- Your task
Retype, word for word, the line holding "## Trial 2: heavy-chain A99F" and each line after it down to the end of the data; pictures are not copied.

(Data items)
****************

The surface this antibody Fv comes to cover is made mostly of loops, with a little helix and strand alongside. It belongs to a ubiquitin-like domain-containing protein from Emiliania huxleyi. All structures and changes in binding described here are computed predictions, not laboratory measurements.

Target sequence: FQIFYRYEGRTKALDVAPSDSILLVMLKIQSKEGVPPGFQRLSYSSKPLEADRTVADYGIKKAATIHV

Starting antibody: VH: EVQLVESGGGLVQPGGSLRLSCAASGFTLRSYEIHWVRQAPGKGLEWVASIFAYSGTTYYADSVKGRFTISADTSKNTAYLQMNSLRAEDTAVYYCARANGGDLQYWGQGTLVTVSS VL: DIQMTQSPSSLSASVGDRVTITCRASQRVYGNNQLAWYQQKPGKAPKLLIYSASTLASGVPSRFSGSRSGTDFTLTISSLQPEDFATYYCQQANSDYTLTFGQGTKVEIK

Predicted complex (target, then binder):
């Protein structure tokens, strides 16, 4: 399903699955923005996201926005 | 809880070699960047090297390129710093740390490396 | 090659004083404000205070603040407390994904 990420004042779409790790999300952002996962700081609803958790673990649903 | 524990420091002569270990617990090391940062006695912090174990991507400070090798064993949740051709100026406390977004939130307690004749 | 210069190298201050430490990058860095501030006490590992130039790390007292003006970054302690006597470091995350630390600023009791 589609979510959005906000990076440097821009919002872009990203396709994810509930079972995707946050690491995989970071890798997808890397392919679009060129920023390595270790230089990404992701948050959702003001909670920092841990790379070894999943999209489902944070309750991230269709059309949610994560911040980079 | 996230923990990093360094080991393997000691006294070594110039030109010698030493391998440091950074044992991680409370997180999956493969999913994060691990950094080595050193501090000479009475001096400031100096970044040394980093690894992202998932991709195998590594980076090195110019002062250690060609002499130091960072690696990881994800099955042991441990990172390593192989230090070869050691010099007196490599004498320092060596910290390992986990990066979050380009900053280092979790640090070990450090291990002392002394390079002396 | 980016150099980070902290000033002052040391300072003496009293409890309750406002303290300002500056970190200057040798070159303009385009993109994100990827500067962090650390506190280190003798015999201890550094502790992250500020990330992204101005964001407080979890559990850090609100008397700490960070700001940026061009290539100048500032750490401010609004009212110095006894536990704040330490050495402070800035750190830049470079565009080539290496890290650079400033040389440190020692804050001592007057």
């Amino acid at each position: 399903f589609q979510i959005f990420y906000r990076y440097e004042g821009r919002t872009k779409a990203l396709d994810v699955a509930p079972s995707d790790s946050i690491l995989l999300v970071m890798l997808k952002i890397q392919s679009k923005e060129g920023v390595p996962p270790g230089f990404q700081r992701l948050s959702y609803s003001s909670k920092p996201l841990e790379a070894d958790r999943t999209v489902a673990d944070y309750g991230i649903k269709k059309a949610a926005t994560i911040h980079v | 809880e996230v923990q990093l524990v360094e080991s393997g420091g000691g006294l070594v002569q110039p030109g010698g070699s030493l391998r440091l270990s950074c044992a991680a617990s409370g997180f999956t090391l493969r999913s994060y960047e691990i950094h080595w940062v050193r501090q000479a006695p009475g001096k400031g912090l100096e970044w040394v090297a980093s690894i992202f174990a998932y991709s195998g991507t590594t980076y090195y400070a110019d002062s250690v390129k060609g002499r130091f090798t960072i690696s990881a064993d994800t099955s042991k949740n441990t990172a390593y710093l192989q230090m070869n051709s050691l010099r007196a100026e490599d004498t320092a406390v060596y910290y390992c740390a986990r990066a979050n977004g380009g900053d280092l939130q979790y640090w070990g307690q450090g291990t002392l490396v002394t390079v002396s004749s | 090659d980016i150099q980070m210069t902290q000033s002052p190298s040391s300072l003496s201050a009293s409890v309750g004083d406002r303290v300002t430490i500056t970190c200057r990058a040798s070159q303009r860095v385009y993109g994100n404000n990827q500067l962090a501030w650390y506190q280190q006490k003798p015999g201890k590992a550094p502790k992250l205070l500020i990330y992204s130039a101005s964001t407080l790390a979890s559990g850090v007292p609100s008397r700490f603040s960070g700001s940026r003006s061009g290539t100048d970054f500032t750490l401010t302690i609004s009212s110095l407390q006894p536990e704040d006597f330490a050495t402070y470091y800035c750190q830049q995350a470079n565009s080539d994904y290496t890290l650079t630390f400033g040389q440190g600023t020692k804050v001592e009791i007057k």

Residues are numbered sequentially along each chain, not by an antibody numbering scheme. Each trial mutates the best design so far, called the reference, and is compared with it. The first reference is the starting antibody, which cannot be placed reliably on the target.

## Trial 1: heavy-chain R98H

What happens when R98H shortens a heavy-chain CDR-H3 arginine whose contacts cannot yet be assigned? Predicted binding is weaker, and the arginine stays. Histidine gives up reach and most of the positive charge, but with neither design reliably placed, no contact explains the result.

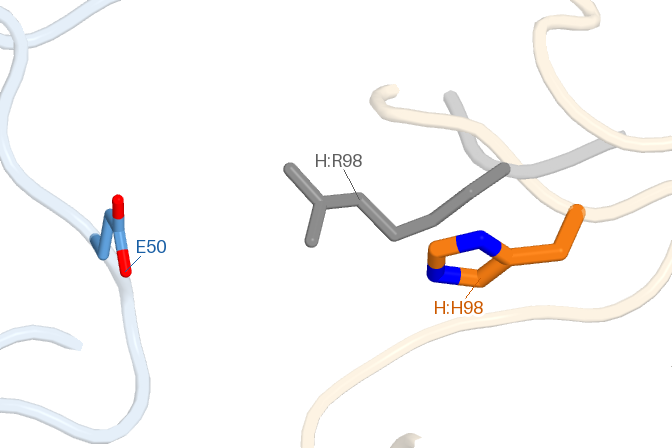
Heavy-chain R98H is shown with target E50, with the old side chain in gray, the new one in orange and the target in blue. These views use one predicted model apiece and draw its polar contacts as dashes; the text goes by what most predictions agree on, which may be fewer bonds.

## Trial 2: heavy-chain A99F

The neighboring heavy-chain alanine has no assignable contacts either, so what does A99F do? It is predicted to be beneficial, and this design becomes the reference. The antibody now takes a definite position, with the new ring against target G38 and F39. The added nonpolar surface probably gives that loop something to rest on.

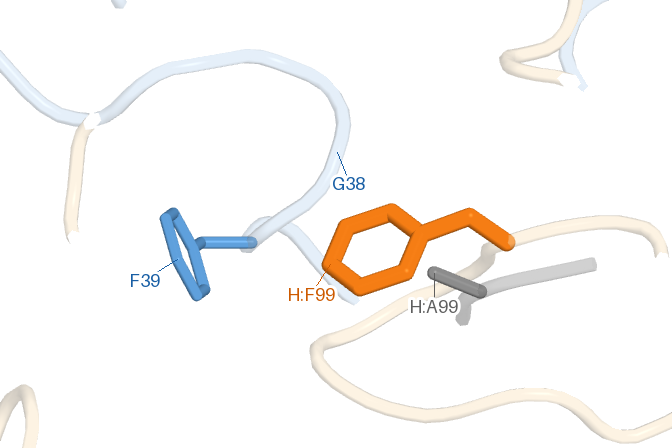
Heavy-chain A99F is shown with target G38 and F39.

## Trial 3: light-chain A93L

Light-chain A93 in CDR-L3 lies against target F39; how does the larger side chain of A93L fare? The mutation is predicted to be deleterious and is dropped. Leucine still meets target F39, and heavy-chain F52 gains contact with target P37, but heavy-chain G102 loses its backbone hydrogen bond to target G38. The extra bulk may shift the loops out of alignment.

****************

- Solution
## Trial 2: heavy-chain A99F

The neighboring heavy-chain alanine has no assignable contacts either, so what does A99F do? It is predicted to be beneficial, and this design becomes the reference. The antibody now takes a definite position, with the new ring against target G38 and F39. The added nonpolar surface probably gives that loop something to rest on.

Heavy-chain A99F is shown with target G38 and F39.

## Trial 3: light-chain A93L

Light-chain A93 in CDR-L3 lies against target F39; how does the larger side chain of A93L fare? The mutation is predicted to be deleterious and is dropped. Leucine still meets target F39, and heavy-chain F52 gains contact with target P37, but heavy-chain G102 loses its backbone hydrogen bond to target G38. The extra bulk may shift the loops out of alignment.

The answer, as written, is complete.